The tuple space algorithm was first implemented and executed in two scenarios on a quad-core system in a parallel mode. Parallelization in the first scenario was performed using OpenMP and, in the second scenario, MPI was used for distribution of packets and parallelization of the algorithm. The results show that MPI uses more memory but performs better than OpenMP. Next, the algorithm was implemented in two scenarios on a CPU cluster consisting of two quad-core systems. The evaluation results suggest that the first scenario (which used MPI alone) had better outcomes than the hybrid method (MPI-OpenMP). However, it should be noted that MPI uses more memory than OpenMP.

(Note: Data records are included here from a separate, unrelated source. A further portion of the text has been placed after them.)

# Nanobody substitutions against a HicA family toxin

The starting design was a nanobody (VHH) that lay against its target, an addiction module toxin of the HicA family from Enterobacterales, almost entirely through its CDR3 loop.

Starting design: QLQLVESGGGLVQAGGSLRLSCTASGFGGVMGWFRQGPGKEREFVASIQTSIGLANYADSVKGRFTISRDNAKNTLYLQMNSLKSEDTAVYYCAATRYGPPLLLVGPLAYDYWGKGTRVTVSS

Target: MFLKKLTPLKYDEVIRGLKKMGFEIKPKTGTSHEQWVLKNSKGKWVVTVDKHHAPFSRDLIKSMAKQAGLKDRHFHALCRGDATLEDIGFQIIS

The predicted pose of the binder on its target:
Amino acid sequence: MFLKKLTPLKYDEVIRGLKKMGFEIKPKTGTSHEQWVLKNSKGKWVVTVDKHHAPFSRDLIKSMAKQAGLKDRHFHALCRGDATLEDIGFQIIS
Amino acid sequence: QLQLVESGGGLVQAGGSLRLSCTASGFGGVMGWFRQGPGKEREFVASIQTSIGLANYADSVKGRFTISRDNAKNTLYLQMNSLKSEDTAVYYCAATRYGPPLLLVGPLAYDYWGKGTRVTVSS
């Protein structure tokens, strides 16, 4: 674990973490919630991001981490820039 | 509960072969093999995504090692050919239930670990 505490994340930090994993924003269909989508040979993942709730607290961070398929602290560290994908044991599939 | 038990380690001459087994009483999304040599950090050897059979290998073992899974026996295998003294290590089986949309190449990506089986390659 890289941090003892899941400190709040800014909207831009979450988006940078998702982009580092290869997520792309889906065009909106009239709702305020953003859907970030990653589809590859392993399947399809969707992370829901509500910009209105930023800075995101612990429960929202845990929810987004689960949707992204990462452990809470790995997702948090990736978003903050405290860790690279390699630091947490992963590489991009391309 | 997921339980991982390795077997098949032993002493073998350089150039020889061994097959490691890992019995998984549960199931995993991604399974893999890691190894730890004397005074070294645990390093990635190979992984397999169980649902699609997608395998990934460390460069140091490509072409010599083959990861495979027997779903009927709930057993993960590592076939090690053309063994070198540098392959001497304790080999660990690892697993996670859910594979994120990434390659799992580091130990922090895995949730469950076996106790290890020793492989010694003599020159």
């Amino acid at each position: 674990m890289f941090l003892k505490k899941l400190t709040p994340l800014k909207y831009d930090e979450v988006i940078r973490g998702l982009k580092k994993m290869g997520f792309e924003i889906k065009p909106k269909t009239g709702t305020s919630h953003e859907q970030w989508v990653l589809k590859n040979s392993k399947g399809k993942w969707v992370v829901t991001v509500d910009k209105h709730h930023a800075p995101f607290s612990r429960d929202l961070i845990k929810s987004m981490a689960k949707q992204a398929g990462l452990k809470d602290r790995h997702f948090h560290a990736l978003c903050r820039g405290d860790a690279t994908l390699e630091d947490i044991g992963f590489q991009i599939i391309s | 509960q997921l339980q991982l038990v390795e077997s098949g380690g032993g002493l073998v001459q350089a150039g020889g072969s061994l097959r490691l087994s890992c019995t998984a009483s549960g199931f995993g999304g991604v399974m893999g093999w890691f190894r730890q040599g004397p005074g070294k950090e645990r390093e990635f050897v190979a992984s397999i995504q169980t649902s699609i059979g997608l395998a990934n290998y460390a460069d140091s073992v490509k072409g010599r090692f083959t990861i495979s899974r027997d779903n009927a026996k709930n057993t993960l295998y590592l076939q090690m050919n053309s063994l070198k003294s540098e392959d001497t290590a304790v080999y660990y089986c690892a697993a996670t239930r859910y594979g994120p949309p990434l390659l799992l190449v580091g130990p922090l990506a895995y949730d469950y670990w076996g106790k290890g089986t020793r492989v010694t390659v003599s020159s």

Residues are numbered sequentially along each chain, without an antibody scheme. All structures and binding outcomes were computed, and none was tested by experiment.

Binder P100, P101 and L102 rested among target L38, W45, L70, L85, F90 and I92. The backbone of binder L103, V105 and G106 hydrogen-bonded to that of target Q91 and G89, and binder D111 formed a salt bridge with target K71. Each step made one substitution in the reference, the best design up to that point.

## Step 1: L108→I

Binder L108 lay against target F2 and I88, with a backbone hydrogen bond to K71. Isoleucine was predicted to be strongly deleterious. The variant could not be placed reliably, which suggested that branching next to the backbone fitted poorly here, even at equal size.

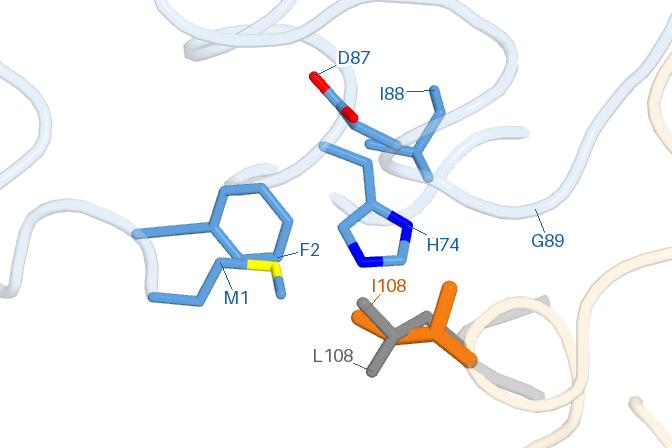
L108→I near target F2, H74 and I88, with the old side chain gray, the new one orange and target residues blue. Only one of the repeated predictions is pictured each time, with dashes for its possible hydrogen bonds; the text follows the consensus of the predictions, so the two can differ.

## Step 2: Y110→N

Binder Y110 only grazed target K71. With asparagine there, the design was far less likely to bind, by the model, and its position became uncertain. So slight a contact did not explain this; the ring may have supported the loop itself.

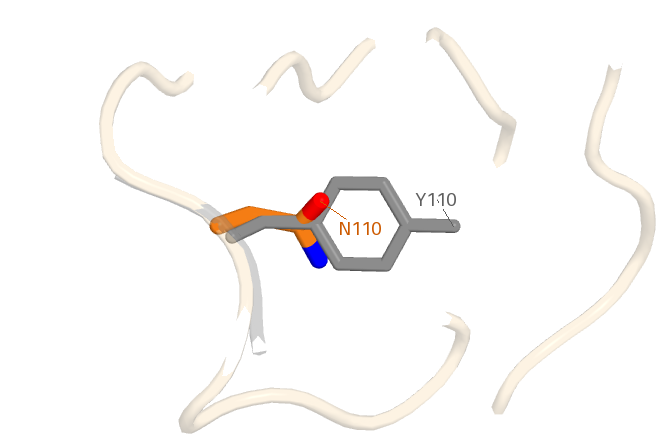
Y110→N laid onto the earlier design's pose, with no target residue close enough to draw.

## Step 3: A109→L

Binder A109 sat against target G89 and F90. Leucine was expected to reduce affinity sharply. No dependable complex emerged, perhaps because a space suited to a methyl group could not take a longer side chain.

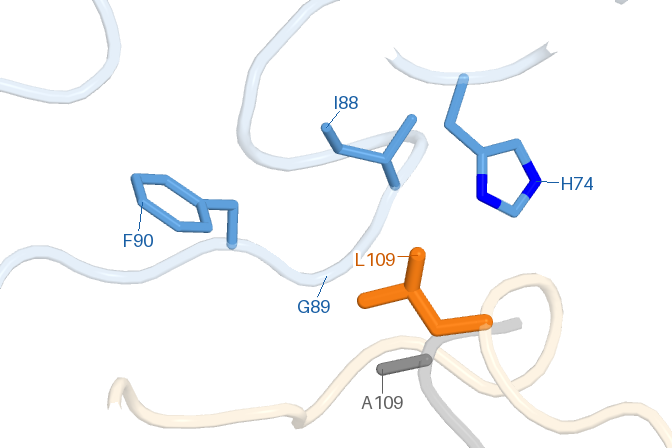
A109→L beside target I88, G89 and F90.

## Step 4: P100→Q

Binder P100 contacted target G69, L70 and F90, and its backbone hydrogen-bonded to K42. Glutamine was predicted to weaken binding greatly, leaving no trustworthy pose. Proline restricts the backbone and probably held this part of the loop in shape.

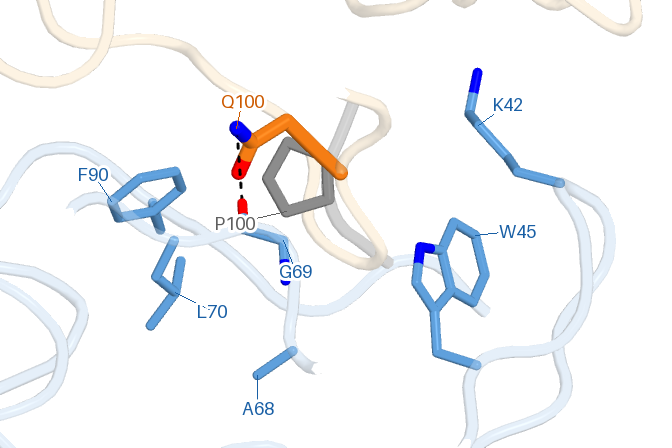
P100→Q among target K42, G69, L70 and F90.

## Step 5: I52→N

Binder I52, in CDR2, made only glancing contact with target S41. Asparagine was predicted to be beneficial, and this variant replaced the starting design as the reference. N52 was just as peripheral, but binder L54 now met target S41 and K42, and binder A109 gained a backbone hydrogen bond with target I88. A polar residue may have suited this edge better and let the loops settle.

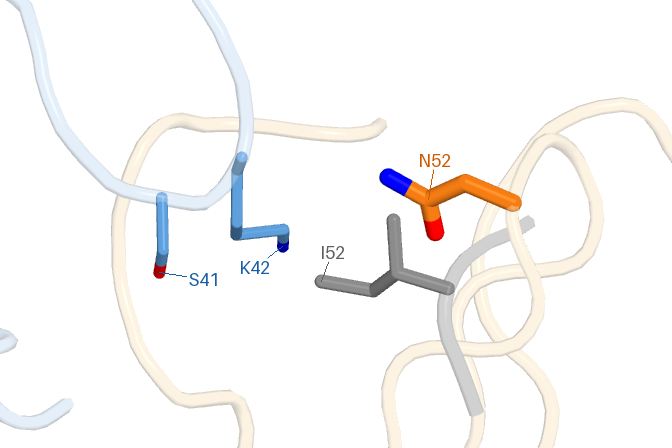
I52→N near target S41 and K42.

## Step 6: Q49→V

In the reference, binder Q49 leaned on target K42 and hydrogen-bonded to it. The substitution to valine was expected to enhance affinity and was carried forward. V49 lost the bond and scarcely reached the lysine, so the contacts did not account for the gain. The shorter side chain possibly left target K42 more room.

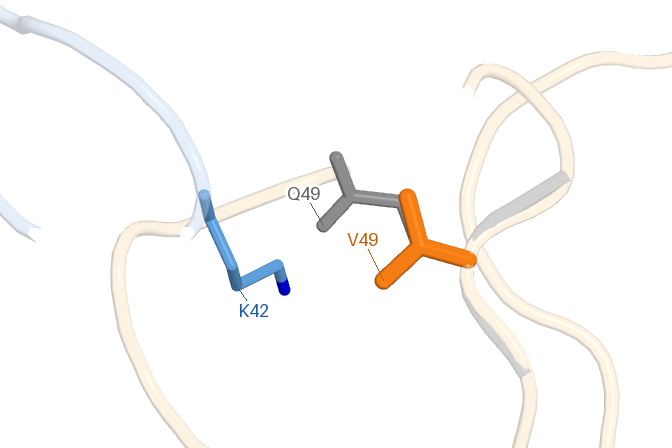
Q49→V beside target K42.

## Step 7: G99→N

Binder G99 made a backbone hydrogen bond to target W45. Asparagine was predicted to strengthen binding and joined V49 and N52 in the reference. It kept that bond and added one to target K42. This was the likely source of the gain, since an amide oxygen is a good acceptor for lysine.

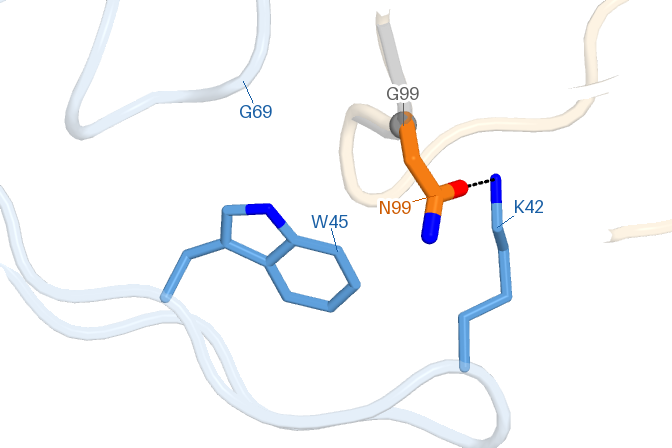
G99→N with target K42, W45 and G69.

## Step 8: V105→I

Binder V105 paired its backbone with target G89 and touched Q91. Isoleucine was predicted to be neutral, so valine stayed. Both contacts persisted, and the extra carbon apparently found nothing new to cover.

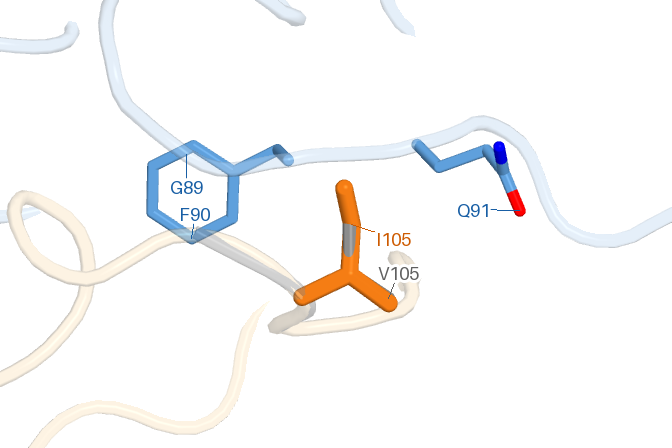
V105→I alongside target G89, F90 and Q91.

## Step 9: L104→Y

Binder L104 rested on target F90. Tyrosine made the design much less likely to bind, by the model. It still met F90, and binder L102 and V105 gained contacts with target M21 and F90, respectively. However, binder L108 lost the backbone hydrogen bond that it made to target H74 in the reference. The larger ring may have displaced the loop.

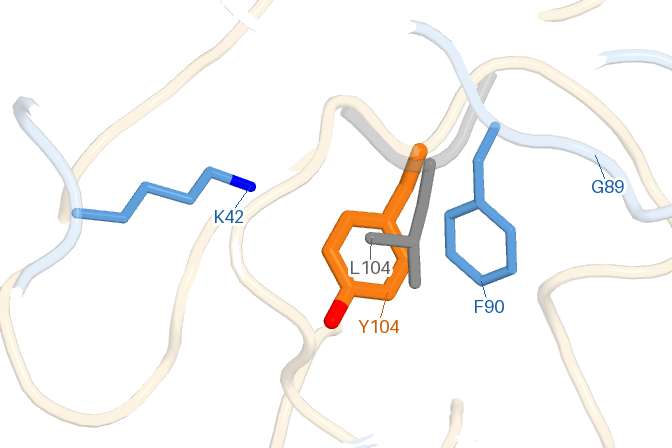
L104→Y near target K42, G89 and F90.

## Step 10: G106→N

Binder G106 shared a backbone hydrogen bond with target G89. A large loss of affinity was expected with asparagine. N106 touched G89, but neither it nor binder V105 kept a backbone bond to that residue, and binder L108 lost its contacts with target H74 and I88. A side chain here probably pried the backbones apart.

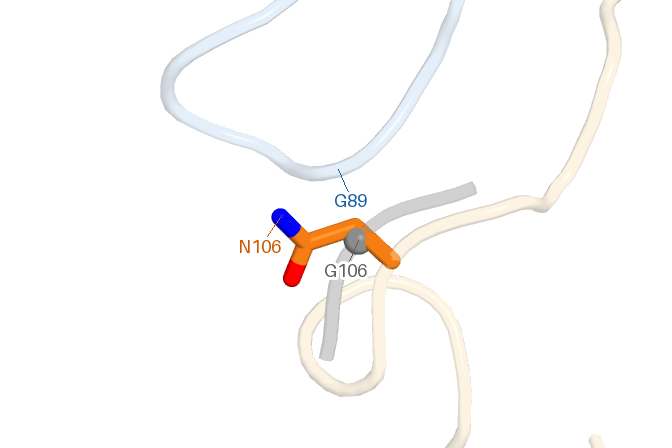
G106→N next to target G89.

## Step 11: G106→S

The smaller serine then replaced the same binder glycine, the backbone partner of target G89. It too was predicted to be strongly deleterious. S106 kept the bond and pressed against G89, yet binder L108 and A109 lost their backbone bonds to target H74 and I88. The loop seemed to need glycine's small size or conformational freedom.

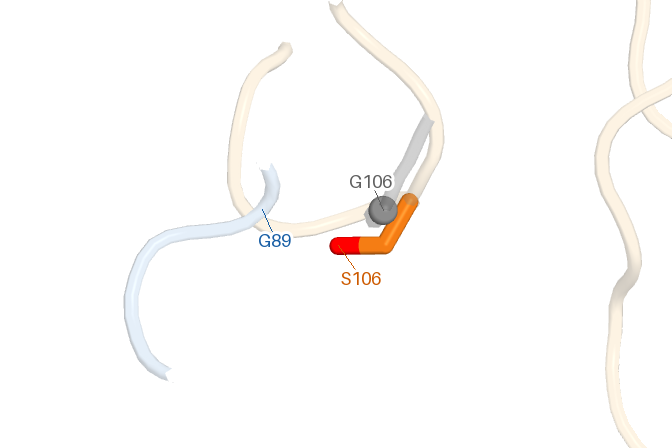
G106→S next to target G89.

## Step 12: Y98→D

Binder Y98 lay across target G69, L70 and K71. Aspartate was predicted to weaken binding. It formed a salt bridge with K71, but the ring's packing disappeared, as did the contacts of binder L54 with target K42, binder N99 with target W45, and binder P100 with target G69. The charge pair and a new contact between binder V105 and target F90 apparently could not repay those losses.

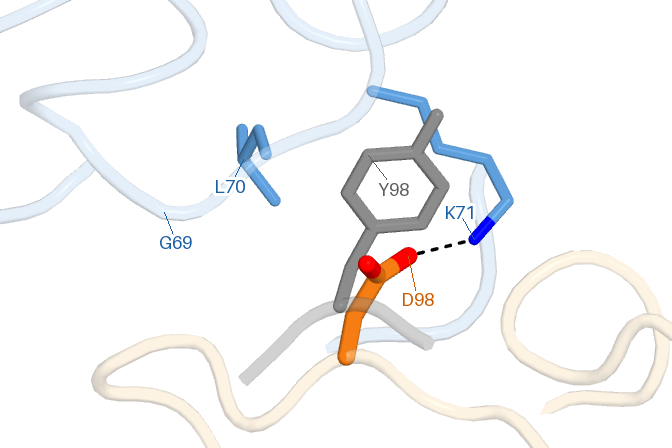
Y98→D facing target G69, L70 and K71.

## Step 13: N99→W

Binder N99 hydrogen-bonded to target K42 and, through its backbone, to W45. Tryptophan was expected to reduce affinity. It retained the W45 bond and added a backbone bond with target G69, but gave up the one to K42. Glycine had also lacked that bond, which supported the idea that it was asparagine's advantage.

Overall, the findings of this study suggest that the best method for implementing the tuple space algorithm on a CPU cluster is to define the number of processes as equal to the number of systems in MPI and define the number of threads equal to the number of cores in each system. Thus, the highest possible throughput rate can be achieved, which means the largest volume of packets in the unit of time.

In future work, GPU Clusters or a combination of GPU and CPU clusters can be used to increase the speed of packet classification. Given the larger number of computational cores in GPUs, it is expected that packet classification speed will be significantly increased through the optimized parallelization of classification algorithms on GPU clusters.